Иван Ильич, перед смертью вспоминая о вареном черносливе, «который ему предлагали есть нынче», вспоминал и «о сыром, сморщенном французском черносливе в детстве». Кажется, подробность достаточно определенная. Но художник еще более углубляет ее, находит в ней еще большую особенность: Иван Ильич вспоминал об «особенном вкусе» чернослива и «обилии слюны, когда дело доходило до косточки». С этим ощущением слюны от черносливной косточки связан для Ивана Ильича целый ряд воспоминаний: о няне, брате, игрушках — обо всем детстве, и воспоминания эти в свою очередь вызывают в нем сравнение тогдашней радости жизни с теперешним отчаянием и ужасом смерти. «Не надо об этом… слишком больно, — говорил себе Иван Ильич». Вот до каких обобщений доводит нас ничтожная подробность — обилие слюны при вкусе черносливной косточки.
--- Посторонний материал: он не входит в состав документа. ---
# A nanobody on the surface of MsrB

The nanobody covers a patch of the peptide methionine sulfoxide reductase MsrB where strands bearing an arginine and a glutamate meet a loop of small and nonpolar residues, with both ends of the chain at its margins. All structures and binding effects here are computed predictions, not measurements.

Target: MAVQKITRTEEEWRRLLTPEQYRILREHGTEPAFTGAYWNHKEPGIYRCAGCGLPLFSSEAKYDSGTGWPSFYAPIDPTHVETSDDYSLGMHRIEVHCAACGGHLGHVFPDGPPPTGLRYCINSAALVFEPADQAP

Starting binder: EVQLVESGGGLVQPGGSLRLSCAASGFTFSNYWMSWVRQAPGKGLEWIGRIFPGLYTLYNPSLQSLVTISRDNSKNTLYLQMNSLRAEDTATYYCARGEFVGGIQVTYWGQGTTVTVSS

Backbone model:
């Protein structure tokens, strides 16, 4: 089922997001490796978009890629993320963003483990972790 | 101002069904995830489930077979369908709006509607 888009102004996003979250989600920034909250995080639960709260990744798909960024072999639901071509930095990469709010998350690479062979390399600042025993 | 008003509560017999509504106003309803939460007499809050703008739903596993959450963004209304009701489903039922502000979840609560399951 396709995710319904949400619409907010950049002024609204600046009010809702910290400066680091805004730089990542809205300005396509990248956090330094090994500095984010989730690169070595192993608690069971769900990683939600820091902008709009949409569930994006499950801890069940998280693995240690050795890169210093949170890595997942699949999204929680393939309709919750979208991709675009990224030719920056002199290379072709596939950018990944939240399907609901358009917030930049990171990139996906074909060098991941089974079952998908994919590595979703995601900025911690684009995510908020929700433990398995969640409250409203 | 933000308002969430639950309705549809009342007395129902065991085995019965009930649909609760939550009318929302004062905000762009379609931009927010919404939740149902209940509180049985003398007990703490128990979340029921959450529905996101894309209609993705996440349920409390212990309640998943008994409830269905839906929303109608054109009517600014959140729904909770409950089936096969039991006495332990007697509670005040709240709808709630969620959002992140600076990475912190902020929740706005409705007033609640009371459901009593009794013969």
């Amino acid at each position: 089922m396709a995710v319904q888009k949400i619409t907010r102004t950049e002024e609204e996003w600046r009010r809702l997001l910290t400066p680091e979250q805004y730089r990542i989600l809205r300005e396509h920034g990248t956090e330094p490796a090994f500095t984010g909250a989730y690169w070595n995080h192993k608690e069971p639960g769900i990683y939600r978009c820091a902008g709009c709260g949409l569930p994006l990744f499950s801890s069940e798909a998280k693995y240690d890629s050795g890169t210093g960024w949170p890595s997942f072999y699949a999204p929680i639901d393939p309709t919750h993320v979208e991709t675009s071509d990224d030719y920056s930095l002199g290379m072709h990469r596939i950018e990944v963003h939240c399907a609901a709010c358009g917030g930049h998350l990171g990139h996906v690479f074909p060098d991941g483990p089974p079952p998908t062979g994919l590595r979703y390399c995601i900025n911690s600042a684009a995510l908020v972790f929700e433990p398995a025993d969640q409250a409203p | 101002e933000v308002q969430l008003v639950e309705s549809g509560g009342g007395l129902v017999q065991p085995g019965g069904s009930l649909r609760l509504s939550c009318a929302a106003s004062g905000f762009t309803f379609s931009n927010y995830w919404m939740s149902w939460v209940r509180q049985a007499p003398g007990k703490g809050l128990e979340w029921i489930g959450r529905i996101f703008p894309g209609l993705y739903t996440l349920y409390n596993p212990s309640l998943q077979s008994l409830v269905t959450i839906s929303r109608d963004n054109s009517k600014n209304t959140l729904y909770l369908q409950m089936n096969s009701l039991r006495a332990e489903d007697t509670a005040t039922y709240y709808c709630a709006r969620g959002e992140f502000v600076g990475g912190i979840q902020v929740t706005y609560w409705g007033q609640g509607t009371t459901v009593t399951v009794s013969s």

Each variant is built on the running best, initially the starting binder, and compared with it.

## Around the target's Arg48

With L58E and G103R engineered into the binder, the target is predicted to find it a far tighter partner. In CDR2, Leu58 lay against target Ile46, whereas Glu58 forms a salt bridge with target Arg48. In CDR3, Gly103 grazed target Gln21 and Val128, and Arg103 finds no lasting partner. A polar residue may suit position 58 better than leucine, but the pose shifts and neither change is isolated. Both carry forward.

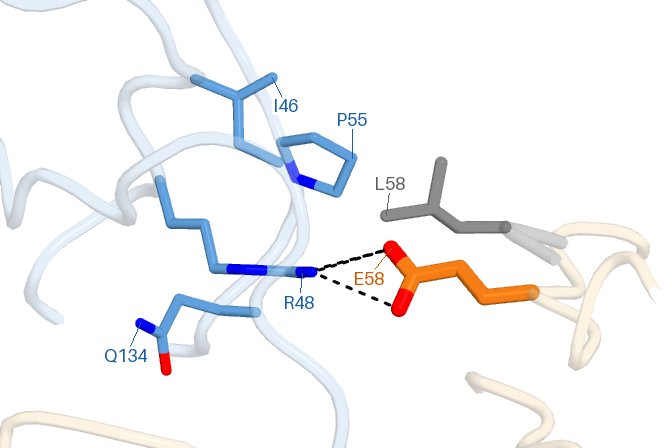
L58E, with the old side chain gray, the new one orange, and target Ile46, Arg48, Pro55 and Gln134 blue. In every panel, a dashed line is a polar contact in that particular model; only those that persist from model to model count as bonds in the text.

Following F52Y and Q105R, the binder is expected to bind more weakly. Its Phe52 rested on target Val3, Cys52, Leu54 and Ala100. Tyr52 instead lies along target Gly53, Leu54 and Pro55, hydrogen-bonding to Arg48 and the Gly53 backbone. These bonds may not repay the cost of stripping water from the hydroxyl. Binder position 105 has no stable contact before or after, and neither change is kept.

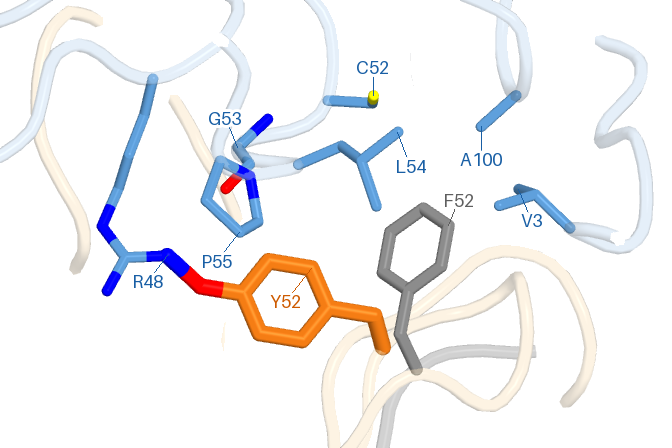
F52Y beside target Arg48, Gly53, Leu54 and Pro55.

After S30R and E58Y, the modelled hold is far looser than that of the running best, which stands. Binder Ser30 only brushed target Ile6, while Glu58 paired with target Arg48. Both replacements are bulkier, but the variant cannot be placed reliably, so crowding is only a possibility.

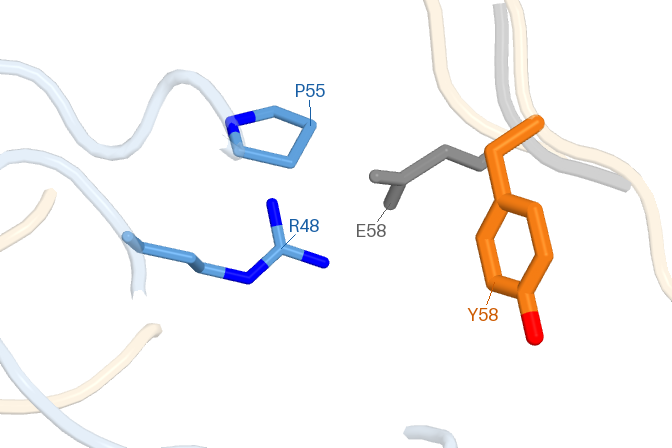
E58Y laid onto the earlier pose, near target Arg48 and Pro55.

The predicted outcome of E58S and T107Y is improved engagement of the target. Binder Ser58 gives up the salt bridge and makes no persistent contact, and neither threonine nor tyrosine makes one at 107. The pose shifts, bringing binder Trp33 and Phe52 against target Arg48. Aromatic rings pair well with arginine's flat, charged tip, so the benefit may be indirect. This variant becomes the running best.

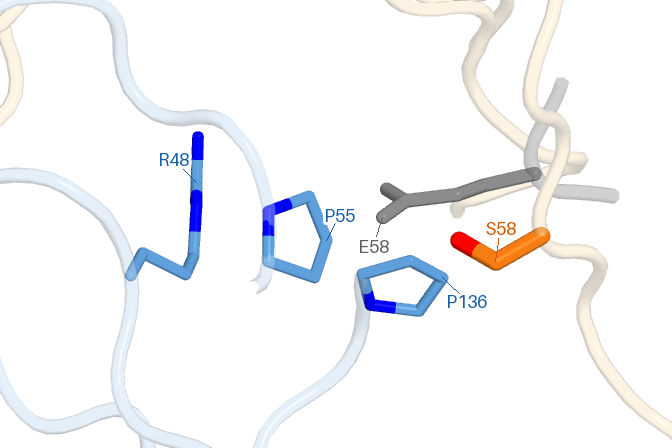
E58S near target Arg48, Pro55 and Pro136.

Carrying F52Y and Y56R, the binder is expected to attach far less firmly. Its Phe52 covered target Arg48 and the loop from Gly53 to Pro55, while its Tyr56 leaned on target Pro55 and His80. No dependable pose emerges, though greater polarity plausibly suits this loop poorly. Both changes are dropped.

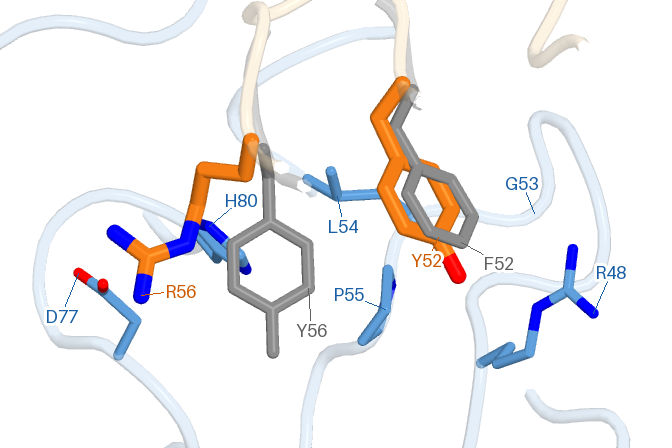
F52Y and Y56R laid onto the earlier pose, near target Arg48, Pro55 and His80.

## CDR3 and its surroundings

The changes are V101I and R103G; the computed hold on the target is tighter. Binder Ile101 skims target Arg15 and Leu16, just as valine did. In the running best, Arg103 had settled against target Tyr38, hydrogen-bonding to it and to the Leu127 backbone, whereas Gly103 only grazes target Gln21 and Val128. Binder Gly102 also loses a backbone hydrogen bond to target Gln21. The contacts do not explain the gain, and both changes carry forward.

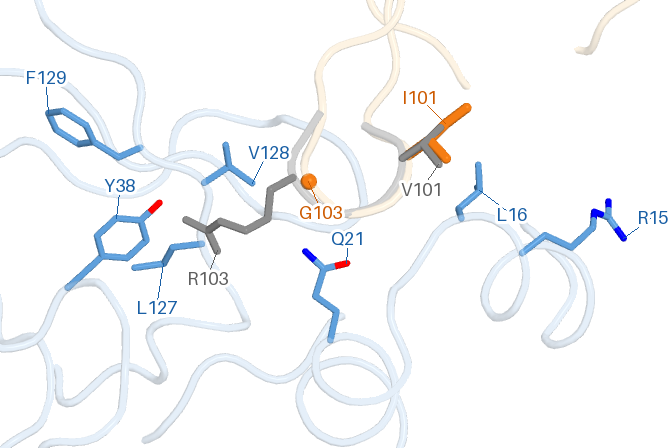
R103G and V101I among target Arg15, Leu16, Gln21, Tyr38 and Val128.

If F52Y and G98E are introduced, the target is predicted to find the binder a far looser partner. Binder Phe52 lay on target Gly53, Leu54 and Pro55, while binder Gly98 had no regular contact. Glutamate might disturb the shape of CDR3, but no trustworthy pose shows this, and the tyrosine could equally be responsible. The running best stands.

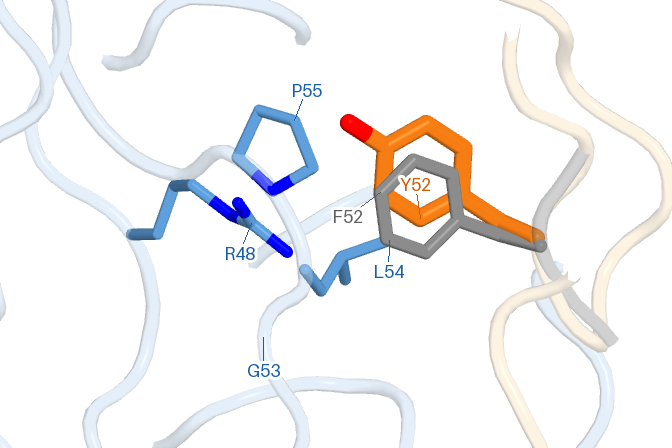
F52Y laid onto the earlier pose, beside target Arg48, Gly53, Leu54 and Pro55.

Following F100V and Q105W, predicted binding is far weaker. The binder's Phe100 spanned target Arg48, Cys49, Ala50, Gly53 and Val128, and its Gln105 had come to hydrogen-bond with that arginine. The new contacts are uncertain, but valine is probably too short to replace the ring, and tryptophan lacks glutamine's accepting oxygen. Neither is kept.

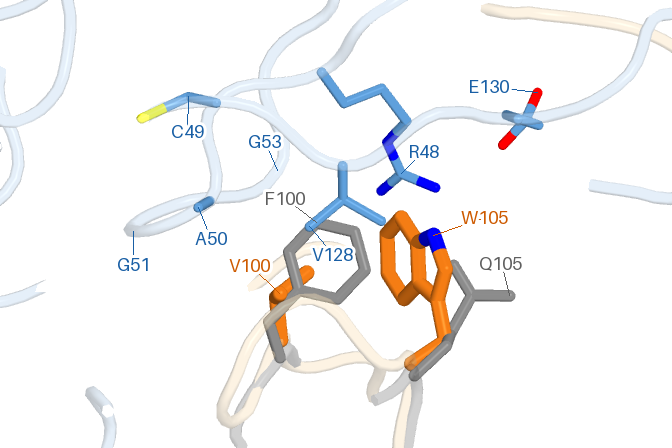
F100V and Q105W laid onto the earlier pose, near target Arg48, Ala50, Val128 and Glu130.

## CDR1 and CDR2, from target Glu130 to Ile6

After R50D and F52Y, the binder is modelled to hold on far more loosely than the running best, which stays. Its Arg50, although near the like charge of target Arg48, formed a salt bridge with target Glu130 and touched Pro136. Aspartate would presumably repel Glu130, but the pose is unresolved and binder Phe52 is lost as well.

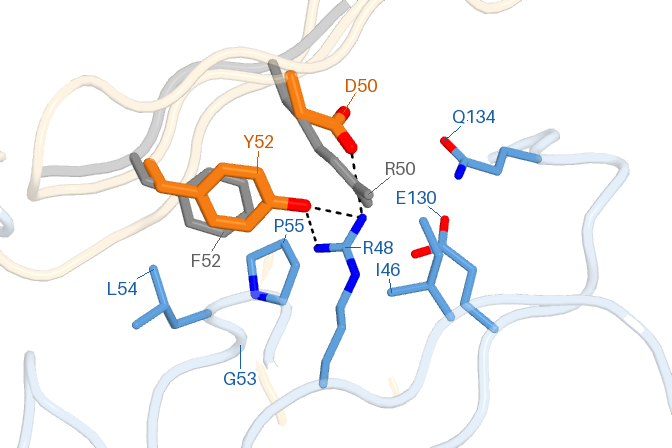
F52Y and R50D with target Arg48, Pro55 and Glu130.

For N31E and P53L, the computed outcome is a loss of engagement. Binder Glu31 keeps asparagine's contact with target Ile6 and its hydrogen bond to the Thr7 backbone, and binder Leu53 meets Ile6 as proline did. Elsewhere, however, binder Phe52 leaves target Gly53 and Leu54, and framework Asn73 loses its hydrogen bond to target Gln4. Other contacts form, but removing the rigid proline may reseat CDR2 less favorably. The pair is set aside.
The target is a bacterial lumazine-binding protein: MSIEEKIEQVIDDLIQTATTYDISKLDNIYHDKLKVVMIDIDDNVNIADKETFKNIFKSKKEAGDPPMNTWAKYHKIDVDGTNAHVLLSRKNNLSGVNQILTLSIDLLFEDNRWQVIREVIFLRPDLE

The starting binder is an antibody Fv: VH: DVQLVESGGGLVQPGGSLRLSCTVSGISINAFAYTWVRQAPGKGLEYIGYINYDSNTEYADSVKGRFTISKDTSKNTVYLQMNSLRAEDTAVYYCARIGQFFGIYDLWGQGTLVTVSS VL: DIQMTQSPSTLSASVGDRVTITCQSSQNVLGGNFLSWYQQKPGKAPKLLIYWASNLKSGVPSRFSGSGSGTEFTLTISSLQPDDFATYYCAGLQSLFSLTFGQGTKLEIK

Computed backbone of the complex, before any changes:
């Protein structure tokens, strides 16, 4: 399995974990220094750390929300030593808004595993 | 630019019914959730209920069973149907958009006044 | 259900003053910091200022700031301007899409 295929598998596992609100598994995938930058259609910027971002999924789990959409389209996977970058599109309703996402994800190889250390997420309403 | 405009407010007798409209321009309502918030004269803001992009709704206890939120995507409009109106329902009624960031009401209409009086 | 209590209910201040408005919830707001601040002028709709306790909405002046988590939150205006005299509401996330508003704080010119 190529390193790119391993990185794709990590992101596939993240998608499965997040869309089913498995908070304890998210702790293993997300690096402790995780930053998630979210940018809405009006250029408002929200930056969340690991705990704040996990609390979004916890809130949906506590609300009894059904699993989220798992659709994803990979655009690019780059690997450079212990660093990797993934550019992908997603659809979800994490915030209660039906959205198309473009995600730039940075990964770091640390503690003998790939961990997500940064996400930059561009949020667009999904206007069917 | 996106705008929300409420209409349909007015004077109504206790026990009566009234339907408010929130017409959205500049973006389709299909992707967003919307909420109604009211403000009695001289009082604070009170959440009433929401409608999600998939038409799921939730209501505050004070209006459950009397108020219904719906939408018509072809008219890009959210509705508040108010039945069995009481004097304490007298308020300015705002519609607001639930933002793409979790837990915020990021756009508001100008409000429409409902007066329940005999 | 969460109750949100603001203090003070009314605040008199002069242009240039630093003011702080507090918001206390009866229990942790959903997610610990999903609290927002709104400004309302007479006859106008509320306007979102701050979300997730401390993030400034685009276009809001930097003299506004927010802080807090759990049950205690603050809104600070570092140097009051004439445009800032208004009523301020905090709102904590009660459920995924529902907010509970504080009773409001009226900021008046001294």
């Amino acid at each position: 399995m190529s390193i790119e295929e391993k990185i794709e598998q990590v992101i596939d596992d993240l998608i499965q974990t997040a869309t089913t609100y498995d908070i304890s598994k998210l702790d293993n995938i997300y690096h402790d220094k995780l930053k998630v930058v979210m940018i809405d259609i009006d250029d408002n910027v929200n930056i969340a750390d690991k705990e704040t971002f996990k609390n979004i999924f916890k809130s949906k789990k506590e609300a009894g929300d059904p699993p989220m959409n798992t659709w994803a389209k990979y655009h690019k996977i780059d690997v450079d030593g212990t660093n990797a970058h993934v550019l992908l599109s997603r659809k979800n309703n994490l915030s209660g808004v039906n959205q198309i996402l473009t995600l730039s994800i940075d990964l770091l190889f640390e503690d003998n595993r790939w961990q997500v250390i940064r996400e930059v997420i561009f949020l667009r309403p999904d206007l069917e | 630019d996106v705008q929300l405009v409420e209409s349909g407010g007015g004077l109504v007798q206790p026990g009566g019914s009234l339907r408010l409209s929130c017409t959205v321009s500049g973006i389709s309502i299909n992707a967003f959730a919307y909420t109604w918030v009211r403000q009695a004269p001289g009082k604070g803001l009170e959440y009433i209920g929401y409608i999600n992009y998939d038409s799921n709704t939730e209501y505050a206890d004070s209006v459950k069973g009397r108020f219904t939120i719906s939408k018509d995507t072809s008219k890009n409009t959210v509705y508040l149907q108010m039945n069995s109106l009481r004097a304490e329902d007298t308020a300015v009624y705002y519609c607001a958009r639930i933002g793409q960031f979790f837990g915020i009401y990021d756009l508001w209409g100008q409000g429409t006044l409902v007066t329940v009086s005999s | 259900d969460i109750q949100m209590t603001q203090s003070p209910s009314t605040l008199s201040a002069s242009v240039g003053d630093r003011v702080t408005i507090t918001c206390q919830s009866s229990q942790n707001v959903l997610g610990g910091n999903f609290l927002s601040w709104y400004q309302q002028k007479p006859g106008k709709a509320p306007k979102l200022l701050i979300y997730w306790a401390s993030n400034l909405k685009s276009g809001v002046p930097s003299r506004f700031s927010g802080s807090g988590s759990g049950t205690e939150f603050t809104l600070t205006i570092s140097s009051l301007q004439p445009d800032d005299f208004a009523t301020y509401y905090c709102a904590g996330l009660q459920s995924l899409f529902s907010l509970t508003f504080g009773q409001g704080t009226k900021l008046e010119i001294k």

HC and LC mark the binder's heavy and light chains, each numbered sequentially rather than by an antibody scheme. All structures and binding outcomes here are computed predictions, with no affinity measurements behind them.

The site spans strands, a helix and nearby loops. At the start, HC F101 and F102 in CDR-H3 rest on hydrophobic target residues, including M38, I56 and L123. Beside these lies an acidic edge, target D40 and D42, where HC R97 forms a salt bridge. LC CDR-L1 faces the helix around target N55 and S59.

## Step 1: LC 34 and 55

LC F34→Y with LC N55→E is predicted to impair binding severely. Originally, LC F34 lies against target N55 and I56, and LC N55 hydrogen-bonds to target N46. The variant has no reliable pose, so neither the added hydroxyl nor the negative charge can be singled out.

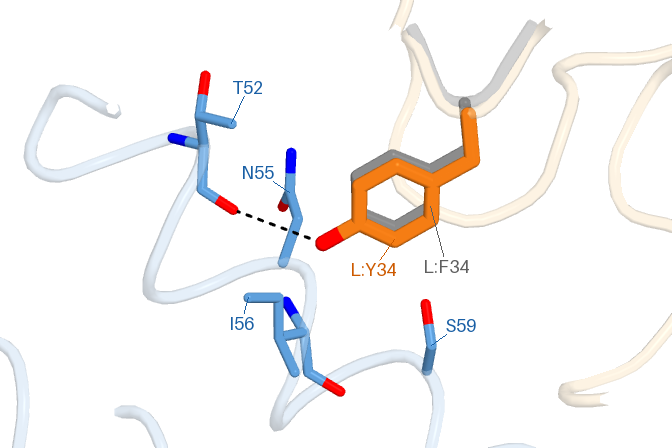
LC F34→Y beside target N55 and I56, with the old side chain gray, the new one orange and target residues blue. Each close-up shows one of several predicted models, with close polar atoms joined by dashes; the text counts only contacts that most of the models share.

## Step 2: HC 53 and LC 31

И ежели в детских воспоминаниях самого читателя есть нечто подобное, то с какою неодолимою силою наваждения вовлечет она его во внутреннюю душевную трагедию героя.
Соня, влюбленная в Николая Ростова, целует его. Пушкин так бы и ограничился упоминанием поцелуя. Но Л. Толстой не довольствуется общим представлением: он ищет самых определенных, частных и точных особенностей. Дело происходило на святках: Соня наряжена была гусаром; на губах ее жженою пробкою нарисованы усы. И вот получается странное, сложное, истинно толстовское ощущение: Николай вспоминает «запах пробки, смешанный с чувством поцелуя».
Неуловимейшие оттенки и особенности ощущений различаются соответственно личности, полу, возрасту, воспитанию, сословию ощущающего. Кажется, в этой области нет для него закрытых путей. Чувственный опыт его столь неисчерпаем, как будто он прожил сотни жизней в различных телах людей и животных.
Он проникает в ощущение обнаженного тела молодой девушки перед выездом на бал: «В обнаженных плечах и руках Кити чувствовала холодную мраморность»; в ощущение стареющей, утомленной родами женщины, которая «вздрагивает, вспоминая о боли треснувших сосков, испытанной почти с каждым ребенком»;— кормящей матери, у которой еще не порвались таинственные связи тела с телом ребенка, и которая «не то что угадывает, а верно узнает по приливу молока у себя недостаток пищи у него»; — в ощущении и в мысли животных, например, охотничьей собаки Левина, которой кажется лицо хозяина «привычным», а глаза «всегда страшными», и которая думает: «Я не могу идти. Куда я пойду? Отсюда я чувствую их (дупелей), а если я двинусь вперед, я ничего не найду, где они и кто они».